* Input for this task *
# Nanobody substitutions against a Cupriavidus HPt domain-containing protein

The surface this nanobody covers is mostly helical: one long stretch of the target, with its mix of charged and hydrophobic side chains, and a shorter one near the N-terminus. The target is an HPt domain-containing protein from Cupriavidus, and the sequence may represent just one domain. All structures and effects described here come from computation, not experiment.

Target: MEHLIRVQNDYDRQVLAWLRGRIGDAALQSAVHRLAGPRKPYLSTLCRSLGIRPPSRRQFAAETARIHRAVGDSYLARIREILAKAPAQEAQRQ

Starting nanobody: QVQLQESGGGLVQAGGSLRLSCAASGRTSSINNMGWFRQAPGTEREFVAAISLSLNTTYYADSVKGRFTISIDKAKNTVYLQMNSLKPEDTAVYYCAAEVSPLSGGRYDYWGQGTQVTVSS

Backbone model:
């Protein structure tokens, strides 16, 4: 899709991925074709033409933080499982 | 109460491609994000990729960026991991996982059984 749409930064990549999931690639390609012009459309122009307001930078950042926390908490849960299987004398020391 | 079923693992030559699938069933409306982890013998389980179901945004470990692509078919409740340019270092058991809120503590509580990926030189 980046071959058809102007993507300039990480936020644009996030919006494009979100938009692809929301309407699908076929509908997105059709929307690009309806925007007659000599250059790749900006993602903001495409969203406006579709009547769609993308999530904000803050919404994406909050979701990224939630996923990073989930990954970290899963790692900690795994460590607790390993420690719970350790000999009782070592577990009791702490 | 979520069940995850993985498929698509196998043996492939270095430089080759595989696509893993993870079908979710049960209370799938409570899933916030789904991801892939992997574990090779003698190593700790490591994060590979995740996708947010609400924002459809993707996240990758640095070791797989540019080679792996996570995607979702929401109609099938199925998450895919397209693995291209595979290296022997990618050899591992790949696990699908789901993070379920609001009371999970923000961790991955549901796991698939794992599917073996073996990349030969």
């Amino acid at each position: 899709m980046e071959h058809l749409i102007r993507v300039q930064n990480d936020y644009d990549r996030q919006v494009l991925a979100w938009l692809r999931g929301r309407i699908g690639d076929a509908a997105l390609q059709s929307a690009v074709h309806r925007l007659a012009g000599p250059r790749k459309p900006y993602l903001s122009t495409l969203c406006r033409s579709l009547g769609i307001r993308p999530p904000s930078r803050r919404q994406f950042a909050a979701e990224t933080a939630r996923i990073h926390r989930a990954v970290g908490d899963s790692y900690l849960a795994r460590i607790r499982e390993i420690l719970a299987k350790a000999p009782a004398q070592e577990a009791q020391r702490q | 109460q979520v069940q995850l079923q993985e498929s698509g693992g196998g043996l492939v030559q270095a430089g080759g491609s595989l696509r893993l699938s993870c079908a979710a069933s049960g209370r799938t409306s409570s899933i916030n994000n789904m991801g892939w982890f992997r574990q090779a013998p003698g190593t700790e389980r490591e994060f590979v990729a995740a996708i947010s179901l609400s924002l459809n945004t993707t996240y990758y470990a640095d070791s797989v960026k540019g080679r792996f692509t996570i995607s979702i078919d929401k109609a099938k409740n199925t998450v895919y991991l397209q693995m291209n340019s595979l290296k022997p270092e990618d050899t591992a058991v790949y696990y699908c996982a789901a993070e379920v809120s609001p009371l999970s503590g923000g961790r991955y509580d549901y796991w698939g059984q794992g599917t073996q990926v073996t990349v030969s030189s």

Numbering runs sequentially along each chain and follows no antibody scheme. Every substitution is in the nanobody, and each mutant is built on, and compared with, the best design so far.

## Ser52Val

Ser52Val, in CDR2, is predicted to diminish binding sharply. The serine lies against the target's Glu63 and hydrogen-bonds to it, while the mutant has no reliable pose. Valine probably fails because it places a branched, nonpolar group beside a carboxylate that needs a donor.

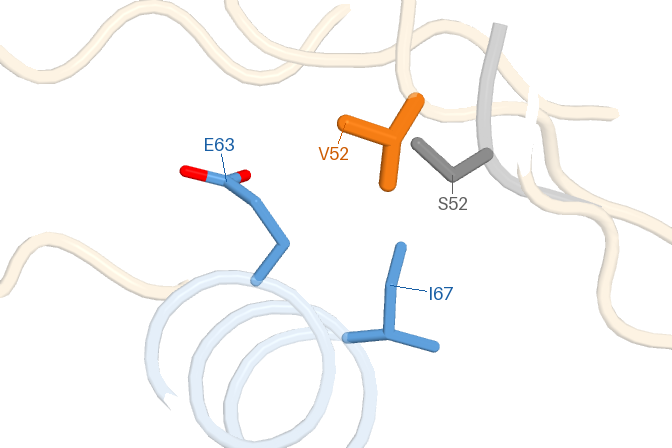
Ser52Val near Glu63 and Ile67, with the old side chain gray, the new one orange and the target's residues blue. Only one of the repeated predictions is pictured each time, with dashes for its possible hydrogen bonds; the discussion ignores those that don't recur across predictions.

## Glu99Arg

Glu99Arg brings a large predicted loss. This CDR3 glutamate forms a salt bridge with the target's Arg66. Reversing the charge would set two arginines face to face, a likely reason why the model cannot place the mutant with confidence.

* Task goal *
Copy down each line in the entries that has the word "model".

* Exercise answer *
Backbone model:
Glu99Arg brings a large predicted loss. This CDR3 glutamate forms a salt bridge with the target's Arg66. Reversing the charge would set two arginines face to face, a likely reason why the model cannot place the mutant with confidence.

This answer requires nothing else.